Start of RECORDS FOR THIS TASK
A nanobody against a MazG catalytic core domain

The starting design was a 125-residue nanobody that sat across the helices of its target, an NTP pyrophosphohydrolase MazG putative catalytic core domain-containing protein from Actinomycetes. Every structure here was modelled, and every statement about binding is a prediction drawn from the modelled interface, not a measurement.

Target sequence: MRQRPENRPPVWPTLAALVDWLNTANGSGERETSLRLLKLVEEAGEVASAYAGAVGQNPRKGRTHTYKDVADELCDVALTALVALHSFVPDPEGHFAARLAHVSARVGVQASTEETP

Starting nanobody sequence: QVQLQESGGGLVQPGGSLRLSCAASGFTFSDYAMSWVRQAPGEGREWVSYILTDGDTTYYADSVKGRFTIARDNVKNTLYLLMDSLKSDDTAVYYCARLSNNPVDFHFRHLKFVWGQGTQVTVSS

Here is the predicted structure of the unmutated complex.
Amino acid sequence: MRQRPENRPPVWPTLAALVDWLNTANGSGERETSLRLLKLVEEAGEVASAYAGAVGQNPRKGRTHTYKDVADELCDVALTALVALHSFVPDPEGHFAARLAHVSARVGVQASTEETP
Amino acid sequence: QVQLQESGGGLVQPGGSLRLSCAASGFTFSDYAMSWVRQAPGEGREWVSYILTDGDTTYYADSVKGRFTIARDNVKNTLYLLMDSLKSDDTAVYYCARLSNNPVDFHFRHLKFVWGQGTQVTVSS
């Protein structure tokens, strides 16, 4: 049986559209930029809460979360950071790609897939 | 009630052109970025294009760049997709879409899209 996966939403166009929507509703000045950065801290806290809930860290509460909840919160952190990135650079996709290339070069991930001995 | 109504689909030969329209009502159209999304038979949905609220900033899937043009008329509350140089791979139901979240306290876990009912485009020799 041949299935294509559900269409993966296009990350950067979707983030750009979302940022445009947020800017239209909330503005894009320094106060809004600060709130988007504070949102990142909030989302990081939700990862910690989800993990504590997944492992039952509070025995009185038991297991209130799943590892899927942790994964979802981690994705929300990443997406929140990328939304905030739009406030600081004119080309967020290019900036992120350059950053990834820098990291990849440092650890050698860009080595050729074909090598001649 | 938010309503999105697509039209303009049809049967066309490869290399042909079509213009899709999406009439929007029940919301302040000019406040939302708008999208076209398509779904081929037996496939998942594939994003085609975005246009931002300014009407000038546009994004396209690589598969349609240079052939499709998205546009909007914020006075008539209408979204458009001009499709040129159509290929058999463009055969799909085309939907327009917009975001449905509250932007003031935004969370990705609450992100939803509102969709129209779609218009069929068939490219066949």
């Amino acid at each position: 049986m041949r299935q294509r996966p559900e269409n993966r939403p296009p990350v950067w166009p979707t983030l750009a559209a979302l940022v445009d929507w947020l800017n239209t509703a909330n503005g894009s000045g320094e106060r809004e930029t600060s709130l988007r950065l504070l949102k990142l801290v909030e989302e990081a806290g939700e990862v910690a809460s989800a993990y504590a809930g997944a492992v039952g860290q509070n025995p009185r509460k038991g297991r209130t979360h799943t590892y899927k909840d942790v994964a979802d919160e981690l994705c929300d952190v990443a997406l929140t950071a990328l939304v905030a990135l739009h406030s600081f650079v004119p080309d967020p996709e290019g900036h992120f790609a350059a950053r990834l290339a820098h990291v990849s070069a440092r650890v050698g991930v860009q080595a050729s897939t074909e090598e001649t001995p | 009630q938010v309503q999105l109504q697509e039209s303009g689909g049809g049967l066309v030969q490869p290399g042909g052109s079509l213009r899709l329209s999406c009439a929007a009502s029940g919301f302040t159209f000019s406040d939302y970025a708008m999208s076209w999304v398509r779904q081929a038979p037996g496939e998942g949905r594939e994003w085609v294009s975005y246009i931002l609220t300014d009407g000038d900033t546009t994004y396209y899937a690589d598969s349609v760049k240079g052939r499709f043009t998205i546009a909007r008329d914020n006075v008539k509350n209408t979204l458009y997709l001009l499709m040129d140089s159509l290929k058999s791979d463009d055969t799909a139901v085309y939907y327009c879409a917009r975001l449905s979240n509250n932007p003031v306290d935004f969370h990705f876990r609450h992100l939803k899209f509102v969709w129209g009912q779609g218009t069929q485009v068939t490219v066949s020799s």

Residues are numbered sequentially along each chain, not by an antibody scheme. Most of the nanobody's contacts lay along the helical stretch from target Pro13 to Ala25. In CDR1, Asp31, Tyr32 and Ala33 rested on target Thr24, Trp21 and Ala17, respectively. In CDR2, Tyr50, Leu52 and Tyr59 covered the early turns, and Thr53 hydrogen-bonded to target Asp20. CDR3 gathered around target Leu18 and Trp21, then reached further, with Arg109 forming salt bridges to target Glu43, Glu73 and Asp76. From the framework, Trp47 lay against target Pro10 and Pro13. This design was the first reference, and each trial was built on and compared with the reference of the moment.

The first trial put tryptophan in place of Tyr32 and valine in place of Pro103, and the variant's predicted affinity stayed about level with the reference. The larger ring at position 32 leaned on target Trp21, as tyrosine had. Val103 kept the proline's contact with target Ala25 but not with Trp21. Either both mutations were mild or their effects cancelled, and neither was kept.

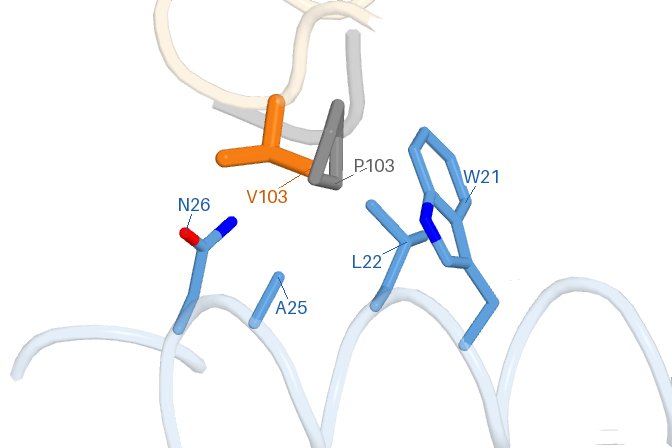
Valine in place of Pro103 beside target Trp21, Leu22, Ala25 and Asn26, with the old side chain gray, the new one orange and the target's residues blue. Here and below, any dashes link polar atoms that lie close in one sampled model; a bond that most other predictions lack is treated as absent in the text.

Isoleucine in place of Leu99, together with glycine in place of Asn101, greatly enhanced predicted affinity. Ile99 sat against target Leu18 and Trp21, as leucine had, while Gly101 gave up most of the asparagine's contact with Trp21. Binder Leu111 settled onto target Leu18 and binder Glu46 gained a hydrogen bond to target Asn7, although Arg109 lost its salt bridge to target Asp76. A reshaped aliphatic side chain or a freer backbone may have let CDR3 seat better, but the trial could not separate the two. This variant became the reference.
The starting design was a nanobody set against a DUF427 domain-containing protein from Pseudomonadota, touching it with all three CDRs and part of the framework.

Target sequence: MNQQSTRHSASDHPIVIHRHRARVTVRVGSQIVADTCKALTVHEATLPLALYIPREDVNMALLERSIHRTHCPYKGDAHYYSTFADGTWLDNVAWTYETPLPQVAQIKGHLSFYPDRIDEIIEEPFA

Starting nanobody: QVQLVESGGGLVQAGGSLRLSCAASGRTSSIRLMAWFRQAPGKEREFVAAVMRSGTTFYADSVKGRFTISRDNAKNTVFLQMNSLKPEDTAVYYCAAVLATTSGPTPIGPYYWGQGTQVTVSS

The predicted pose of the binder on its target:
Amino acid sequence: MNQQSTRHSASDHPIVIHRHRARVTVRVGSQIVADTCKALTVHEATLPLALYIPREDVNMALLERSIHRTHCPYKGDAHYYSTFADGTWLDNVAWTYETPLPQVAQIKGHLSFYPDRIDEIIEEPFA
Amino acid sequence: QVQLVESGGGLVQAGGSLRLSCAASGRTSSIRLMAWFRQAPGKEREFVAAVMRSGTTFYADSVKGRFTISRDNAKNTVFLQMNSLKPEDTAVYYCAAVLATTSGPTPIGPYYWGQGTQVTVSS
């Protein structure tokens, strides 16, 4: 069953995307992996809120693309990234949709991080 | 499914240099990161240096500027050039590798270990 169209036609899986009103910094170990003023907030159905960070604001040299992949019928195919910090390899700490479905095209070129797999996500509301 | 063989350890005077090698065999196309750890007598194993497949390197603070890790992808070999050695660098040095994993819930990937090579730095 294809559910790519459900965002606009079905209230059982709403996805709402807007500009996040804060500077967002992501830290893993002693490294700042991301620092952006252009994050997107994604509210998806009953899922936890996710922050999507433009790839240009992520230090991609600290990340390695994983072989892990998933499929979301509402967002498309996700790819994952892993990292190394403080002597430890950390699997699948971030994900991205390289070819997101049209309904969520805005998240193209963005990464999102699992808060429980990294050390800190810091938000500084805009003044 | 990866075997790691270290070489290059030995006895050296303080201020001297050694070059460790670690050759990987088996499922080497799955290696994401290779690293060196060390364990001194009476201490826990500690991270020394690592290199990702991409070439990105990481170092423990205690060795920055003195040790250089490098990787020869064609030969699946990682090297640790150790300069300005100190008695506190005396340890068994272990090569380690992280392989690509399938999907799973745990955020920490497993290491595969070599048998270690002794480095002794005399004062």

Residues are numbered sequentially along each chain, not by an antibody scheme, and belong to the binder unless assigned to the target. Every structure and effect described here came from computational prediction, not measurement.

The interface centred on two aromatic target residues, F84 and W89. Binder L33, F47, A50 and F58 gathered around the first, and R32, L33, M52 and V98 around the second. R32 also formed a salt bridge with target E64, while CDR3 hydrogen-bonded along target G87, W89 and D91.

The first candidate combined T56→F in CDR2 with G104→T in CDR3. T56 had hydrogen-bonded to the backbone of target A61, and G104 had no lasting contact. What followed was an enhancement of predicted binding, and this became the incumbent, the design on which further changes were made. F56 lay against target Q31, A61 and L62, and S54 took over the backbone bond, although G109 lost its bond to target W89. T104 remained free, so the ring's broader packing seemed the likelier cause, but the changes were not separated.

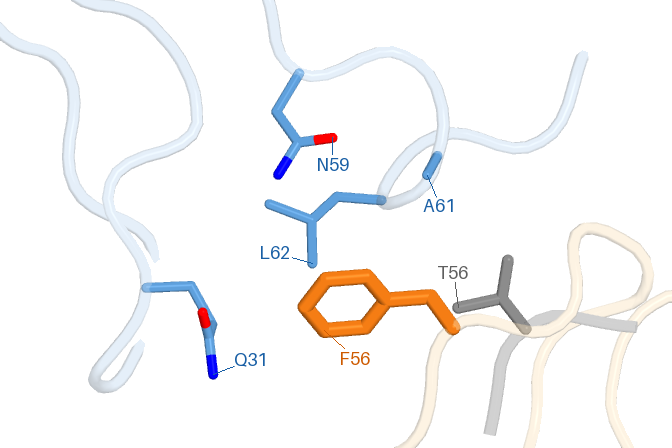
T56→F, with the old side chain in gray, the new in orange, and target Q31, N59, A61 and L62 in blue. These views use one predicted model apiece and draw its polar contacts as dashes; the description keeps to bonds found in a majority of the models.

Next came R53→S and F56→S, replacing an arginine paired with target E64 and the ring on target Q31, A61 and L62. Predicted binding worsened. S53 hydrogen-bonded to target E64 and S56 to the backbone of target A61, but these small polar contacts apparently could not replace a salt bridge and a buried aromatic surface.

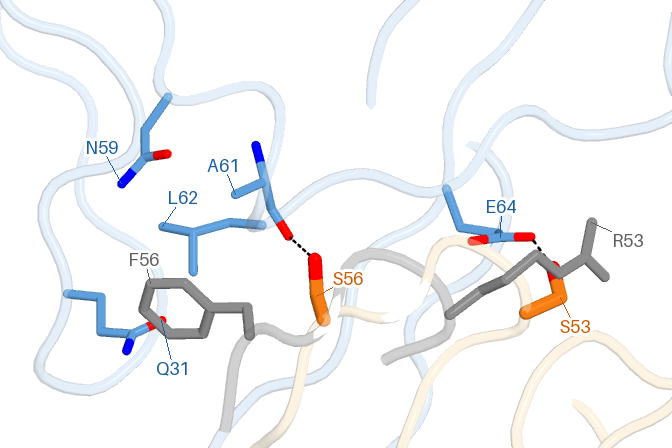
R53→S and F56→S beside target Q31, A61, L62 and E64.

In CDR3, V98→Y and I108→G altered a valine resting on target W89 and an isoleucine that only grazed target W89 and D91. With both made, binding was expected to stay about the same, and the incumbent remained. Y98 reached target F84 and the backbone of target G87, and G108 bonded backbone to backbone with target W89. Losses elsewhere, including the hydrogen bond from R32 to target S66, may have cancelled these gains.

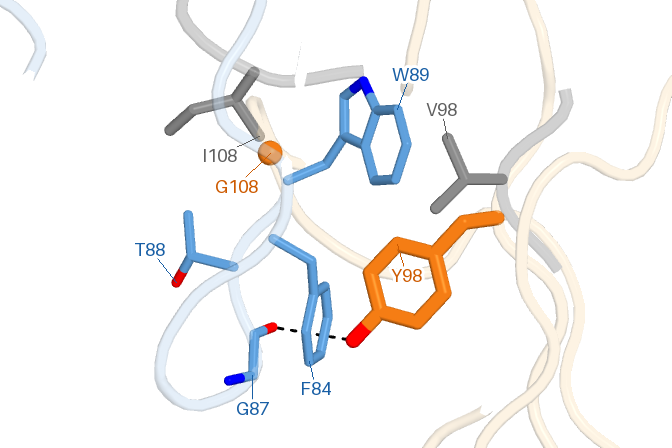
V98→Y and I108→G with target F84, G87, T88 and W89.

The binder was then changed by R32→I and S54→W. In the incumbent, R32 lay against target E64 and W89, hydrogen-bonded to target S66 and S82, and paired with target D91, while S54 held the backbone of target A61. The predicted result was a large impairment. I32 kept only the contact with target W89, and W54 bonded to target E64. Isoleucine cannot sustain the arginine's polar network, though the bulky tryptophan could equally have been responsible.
End of RECORDS FOR THIS TASK
Report the lines above that have the word "numbered" in them.

Residues are numbered sequentially along each chain, not by an antibody scheme. Most of the nanobody's contacts lay along the helical stretch from target Pro13 to Ala25. In CDR1, Asp31, Tyr32 and Ala33 rested on target Thr24, Trp21 and Ala17, respectively. In CDR2, Tyr50, Leu52 and Tyr59 covered the early turns, and Thr53 hydrogen-bonded to target Asp20. CDR3 gathered around target Leu18 and Trp21, then reached further, with Arg109 forming salt bridges to target Glu43, Glu73 and Asp76. From the framework, Trp47 lay against target Pro10 and Pro13. This design was the first reference, and each trial was built on and compared with the reference of the moment.
Residues are numbered sequentially along each chain, not by an antibody scheme, and belong to the binder unless assigned to the target. Every structure and effect described here came from computational prediction, not measurement.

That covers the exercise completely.